Hukuk Genel Kurulu’nda yapılan görüşmeler sırasında bir kısım üyeler tarafından, sermaye koyma borcunun şirket ile ortak arasındaki iç ilişkiden kaynaklandığı, sermaye koyma borcu yönünden şirket ortağının şirkete göre üçüncü kişi sayılamayacağı ve şirket ortağına sermaye koyma borcundan dolayı haciz ihbarnamesi gönderilemeyeceği, ancak ortakların, şirkete şahsi borçları bulunması halinde, şirket ortağına İİK m.89/f.1’e dayalı haciz ihbarnamesi çıkarılabileceği gerekçesiyle direnme kararının değişik gerekçe ile bozulması gerektiği görüşü savunulmuşsa da, bu görüşler Kurul çoğunluğunca benimsenmemiştir.

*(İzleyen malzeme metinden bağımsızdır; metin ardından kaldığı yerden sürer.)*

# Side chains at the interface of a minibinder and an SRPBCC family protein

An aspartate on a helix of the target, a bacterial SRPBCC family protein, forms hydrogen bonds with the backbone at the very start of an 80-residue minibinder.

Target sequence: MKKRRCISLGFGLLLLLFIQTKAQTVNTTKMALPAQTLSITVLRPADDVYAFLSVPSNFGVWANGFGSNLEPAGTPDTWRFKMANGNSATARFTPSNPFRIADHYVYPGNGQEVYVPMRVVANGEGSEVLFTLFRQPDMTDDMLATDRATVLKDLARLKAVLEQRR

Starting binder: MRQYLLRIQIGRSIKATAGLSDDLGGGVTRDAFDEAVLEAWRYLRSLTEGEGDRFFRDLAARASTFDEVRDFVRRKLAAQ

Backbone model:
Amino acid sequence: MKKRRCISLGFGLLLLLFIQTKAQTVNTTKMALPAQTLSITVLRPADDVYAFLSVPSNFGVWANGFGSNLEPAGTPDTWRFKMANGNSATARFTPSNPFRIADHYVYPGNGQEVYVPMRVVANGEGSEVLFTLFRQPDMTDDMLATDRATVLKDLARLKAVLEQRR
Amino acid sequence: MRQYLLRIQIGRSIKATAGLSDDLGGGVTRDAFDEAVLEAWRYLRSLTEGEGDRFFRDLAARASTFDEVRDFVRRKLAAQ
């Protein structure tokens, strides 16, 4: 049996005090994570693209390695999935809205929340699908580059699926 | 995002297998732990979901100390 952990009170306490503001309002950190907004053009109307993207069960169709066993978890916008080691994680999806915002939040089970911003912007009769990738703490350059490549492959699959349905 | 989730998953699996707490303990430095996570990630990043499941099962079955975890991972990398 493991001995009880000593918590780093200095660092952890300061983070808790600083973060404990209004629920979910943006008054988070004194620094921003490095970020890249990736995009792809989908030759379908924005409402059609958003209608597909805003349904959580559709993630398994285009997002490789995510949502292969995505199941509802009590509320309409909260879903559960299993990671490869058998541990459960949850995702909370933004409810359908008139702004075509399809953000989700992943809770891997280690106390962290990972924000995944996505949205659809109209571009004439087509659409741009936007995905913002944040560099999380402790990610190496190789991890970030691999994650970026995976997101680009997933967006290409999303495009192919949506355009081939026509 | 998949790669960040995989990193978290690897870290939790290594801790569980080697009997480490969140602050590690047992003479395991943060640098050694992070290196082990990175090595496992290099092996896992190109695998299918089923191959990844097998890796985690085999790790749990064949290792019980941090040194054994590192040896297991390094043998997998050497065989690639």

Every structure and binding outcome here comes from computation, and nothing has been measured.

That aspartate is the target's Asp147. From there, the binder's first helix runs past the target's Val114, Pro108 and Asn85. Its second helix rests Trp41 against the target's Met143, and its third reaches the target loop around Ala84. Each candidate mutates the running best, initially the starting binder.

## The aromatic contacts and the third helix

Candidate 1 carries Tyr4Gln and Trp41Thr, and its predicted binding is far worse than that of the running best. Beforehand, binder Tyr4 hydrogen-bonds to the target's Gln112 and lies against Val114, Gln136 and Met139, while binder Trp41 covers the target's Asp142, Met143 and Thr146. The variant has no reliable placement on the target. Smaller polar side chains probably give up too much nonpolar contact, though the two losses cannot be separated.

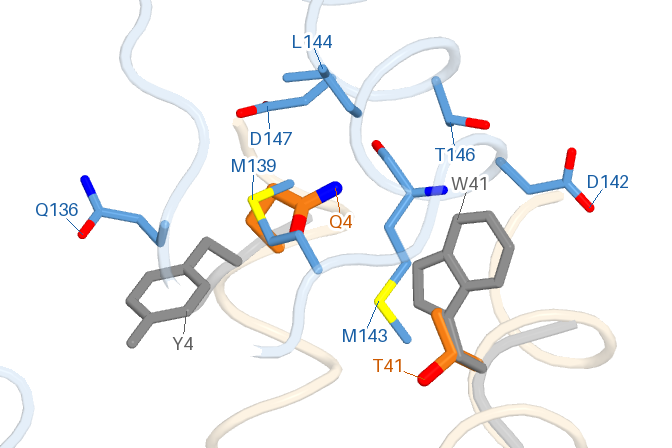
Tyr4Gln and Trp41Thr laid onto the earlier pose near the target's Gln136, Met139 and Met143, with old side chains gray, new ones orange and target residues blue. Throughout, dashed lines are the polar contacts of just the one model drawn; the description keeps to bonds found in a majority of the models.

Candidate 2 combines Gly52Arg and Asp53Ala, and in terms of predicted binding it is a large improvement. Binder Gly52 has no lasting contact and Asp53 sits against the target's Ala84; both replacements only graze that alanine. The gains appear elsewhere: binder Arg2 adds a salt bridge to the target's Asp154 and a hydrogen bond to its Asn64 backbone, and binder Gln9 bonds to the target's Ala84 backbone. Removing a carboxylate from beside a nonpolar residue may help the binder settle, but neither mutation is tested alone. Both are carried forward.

Yargıtay Hukuk Genel Kurulu’nun söz konusu kararı doğrultusunda, Yargıtay 12. HD’nin, 11.09.2017 tarih ve E. 2016/18308, K. 2017/10463 sayılı; 12.09.2017 tarih ve E.2016/18293, K. 2017/10503 sayılı ve 09.10.2017 tarih ve E. 2017/5864, K. 2017/12068 sayılı İlamlarında;

Kural olarak, borçlunun her türlü mal ve hakkı haczedilebilir. Haczedilmezlik için İcra ve İflas Kanunu’nda veya özel Kanunlarda açık hüküm bulunması zorunludur. Diğer bir anlatımla bir mal veya hakkın haczedilemeyeceğinin kabul edilebilmesi için, bu konuda açıkça bir Kanun hükmünün varlığı veya maddi hukuk anlamında o mal veya hakkın satış ve devrine engel yasal bir düzenlemenin bulunması şarttır. Şirket ortağı, ortağı olduğu şirket tüzel kişiliğinden ayrı bir kişiliğe sahip olup, Türk Medeni Kanunu anlamında gerçek kişi olduğundan şirkete göre üçüncü kişi sayılır. Türk Ticaret Kanunu uyarınca şirket ortakları, şirket sözleşmesiyle koymayı taahhüt ettikleri sermayeden dolayı şirkete karşı borçlu olduklarından ve borçlu şirketin, şirket ortağındaki sermaye alacağının haczine engel yasal bir düzenleme de bulunmadığından sermaye alacağının haczi mümkündür. Kaldı ki, borçlu şirketin, üçüncü kişi şirket ortağı nezdinde, sermaye borcu dışında tamamen özel hukuktan kaynaklanan ve paraya çevrilmesi mümkün, İİK’nın 89. maddesi kapsamında haczedilebilecek nitelikte başkaca hak ve alacaklarının bulunabileceği de kuşkusuzdur.”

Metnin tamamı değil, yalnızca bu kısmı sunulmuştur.